Troisièmement, la plupart des variantes de la maladie d’Alzheimer ont une signature neurodégénérative claire sur l’IRM et/ou la TEP-FDG qui correspond à leur phénotype clinique, telle qu’une prédominance hémisphérique gauche dans la variante logopénique de l’aphasie primaire ou progressive. lésion occipitotemporale ou occipitopariétale dans l’atrophie corticale postérieure. Cependant, la littérature sur la neuroimagerie dans le domaine de la bvEA est très incohérente. Certaines études (principalement des études de cas ou des séries de cas) ont montré des schémas neurodégénératifs antérieurs ressemblant à la bvFTD, mais la plupart des études de groupe ont montré une combinaison d’atteintes antérieure et postérieure ou un schéma à prédominance postérieure.
Quatrièmement, les preuves d’une pathologie β-amyloïde fournies par la TEP, le liquide céphalo-rachidien ou les biomarqueurs plasmatiques peuvent améliorer le diagnostic du bvEA clinique à un éventuel bvEA. Les biomarqueurs β-amyloïdes positifs augmentent considérablement la probabilité que la MA soit le principal mécanisme causal, mais étant donné sa spécificité limitée, la possibilité que la β-amyloïde soit une pathologie comorbide ne peut être exclue.
> Limites
Il existe plusieurs limites. Premièrement, la bvEA est un phénotype rare de MA qui a, pour la plupart, été décrit dans des études de cas uniques et des séries de cas. Par conséquent, la littérature sur la bvEA comprend relativement peu d’études de cohorte généralement caractérisées par des tailles d’échantillon modestes, ce qui entraîne une puissance statistique réduite pour détecter les différences entre la bvEA, la bvFTD et la tEA. Cela a été encore compliqué par l’hétérogénéité significative des échantillons de patients et des mesures des résultats, ainsi que par le risque substantiel de biais entre les études.
Deuxièmement, la variabilité entre les études de neuroimagerie n’a pas permis une approche méta-analytique ; par conséquent, nous interprétons cette littérature à l’aide d’une revue systématique.

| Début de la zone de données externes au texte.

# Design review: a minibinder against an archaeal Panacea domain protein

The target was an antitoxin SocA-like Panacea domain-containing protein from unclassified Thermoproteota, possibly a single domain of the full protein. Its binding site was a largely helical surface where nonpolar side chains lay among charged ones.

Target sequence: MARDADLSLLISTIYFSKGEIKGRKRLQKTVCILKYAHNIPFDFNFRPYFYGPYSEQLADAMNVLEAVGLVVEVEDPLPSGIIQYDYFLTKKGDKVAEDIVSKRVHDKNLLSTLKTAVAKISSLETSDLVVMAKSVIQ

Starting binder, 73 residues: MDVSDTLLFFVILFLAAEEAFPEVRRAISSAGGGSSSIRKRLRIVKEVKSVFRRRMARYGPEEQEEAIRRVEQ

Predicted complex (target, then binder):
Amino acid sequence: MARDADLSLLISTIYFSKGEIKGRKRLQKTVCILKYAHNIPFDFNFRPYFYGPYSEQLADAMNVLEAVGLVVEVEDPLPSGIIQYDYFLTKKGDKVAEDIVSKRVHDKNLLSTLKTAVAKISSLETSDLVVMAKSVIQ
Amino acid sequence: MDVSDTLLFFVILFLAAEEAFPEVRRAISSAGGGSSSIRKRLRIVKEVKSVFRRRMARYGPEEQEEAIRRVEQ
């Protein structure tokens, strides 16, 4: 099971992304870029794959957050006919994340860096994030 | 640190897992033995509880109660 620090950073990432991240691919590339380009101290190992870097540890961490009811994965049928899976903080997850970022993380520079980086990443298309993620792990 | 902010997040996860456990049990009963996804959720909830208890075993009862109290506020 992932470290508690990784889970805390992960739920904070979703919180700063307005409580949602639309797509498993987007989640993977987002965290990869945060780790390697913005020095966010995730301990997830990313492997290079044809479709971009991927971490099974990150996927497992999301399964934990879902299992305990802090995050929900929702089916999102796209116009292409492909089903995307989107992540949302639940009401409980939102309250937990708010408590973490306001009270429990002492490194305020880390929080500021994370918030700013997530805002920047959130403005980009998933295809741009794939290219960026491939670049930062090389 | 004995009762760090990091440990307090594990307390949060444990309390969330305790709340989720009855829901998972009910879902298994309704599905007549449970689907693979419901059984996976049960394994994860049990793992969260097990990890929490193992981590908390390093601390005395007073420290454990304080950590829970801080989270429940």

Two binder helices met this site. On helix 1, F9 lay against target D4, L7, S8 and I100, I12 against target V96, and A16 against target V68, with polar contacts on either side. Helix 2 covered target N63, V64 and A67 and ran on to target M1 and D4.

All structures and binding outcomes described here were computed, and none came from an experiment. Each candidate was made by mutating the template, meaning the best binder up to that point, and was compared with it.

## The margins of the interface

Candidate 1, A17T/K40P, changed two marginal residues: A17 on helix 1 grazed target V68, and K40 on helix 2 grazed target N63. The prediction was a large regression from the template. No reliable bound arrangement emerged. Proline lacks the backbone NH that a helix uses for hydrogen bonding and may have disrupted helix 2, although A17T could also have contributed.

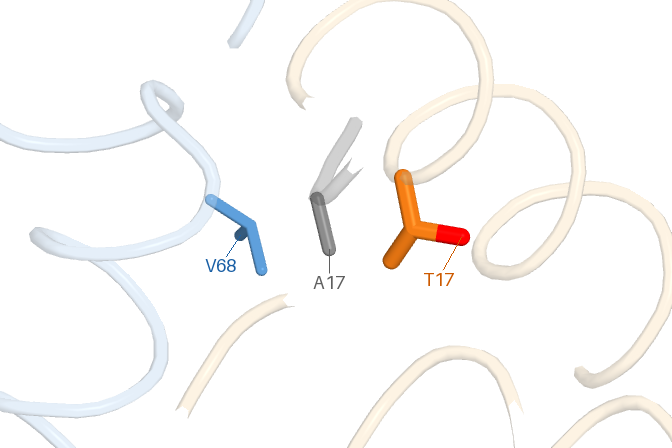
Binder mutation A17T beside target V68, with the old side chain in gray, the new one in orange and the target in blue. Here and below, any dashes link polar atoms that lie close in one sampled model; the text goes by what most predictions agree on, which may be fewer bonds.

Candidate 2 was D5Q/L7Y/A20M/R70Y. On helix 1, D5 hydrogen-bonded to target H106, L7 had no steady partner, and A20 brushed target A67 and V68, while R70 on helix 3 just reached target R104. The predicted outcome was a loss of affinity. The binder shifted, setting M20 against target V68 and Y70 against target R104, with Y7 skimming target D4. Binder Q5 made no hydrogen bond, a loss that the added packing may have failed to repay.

Troisièmement, dans les méta-analyses comportementales, cognitives et neuropathologiques, des mesures de résultats provenant d’études comparables mais différentes ont été combinées, telles que différents tests neuropsychologiques pour la mémoire et les fonctions exécutives, des questionnaires pour les caractéristiques neuropsychiatriques/comportementales ou des méthodes de coloration et de sélection de régions. cerveau pour analyse histopathologique. évaluation de la β-amyloïde et de la protéine tau.
Quatrièmement, d’éventuelles copathologies (par exemple, corps de Lewy) pouvant contribuer au phénotype clinique n’ont pas été prises en compte.

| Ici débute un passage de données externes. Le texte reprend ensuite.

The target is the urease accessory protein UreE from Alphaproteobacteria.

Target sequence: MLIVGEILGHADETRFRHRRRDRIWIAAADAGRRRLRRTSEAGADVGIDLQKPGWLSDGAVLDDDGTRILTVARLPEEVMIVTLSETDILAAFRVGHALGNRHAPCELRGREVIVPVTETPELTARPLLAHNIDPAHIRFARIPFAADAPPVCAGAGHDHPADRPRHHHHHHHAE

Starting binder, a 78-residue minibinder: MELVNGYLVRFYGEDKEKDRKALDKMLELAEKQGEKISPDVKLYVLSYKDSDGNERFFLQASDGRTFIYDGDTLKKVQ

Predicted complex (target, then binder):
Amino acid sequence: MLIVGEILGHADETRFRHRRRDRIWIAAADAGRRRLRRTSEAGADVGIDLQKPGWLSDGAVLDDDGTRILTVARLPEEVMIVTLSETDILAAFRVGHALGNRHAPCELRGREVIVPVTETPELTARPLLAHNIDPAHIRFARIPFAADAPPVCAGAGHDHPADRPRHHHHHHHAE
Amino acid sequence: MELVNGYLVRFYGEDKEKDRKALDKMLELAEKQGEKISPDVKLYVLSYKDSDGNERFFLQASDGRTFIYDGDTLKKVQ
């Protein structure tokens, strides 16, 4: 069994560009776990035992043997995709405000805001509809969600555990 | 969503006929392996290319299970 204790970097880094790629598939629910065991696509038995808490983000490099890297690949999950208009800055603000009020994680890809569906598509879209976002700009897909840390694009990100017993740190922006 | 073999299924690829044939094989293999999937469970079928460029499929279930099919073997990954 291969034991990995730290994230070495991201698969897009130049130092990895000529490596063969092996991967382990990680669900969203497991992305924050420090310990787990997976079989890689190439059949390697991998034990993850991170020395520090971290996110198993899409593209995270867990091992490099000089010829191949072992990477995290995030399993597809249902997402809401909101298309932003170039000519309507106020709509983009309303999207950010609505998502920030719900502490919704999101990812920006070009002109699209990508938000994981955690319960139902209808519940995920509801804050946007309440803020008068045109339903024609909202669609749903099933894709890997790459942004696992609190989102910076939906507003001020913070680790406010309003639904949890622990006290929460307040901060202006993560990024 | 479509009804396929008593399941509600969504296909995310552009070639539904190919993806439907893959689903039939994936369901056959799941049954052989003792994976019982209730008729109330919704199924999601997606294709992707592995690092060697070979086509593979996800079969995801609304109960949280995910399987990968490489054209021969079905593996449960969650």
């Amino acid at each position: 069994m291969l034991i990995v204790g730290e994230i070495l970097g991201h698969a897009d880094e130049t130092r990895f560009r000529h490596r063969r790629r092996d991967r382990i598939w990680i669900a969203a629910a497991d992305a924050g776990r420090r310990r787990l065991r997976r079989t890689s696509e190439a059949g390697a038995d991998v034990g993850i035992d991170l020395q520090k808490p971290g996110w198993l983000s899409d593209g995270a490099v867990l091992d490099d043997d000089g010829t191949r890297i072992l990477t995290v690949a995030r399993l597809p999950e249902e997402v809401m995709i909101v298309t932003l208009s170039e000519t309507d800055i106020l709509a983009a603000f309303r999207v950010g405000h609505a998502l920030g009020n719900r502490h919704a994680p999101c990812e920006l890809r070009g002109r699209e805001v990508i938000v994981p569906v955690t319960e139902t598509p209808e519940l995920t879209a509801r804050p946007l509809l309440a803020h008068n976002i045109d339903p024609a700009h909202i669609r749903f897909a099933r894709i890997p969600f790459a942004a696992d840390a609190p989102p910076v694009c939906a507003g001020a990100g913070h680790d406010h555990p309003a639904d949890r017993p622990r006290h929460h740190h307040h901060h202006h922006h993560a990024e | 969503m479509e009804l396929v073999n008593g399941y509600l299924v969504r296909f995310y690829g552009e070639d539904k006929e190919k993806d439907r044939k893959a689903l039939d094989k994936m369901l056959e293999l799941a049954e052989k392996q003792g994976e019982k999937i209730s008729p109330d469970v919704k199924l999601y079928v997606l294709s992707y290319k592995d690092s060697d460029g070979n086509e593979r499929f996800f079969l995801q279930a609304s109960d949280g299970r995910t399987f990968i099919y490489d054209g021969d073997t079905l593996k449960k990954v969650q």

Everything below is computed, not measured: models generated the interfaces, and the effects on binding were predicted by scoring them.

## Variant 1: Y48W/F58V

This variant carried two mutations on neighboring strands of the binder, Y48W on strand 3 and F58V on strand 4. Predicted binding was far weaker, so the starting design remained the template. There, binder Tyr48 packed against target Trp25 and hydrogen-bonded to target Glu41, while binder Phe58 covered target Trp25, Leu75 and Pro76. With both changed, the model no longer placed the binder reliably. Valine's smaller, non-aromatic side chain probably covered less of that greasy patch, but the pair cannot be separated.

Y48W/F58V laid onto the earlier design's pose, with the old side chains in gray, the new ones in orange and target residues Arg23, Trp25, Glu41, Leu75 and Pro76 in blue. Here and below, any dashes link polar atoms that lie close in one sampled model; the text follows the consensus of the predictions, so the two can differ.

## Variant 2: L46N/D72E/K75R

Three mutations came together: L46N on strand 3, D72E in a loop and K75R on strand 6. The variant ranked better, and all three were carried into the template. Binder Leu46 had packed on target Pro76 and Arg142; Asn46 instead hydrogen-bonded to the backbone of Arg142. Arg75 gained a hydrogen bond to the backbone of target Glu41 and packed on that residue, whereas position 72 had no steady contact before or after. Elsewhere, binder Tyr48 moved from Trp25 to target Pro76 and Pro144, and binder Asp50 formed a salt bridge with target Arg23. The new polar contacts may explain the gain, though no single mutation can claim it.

Cinquièmement, la classification des bvEA possibles et probables peut être influencée par les différences inhérentes à la précision diagnostique de divers traceurs TEP amyloïde et tau, ainsi que par les analyses de liquide céphalo-rachidien et de plasma, et la fiabilité des centres varie probablement. de l’interprétation de leurs résultats de biomarqueurs.
Sixièmement, les données sur les manifestations comportementales de la MA dans diverses populations étaient limitées.
Conclusion |
Bien que l’existence d’ une variante comportementale de la maladie d’Alzheimer (bvAD) soit reconnue dans les critères de diagnostic et de recherche les plus récents pour la démence MA, il n’existe actuellement aucun ensemble de critères fournissant des recommandations spécifiques pour le diagnostic de la bvAD.
La présente revue systématique et méta-analyse de la littérature actuelle sur la bvEA indique que la bvEA est cliniquement plus similaire au bvFTD, tout en partageant la plupart des caractéristiques physiopathologiques avec la tEA. Sur la base de ces informations, les premiers critères de recherche pour la bvEA sont fournis, visant à améliorer la cohérence et la fiabilité des recherches futures et potentiellement à faciliter l’évaluation clinique de la bvEA.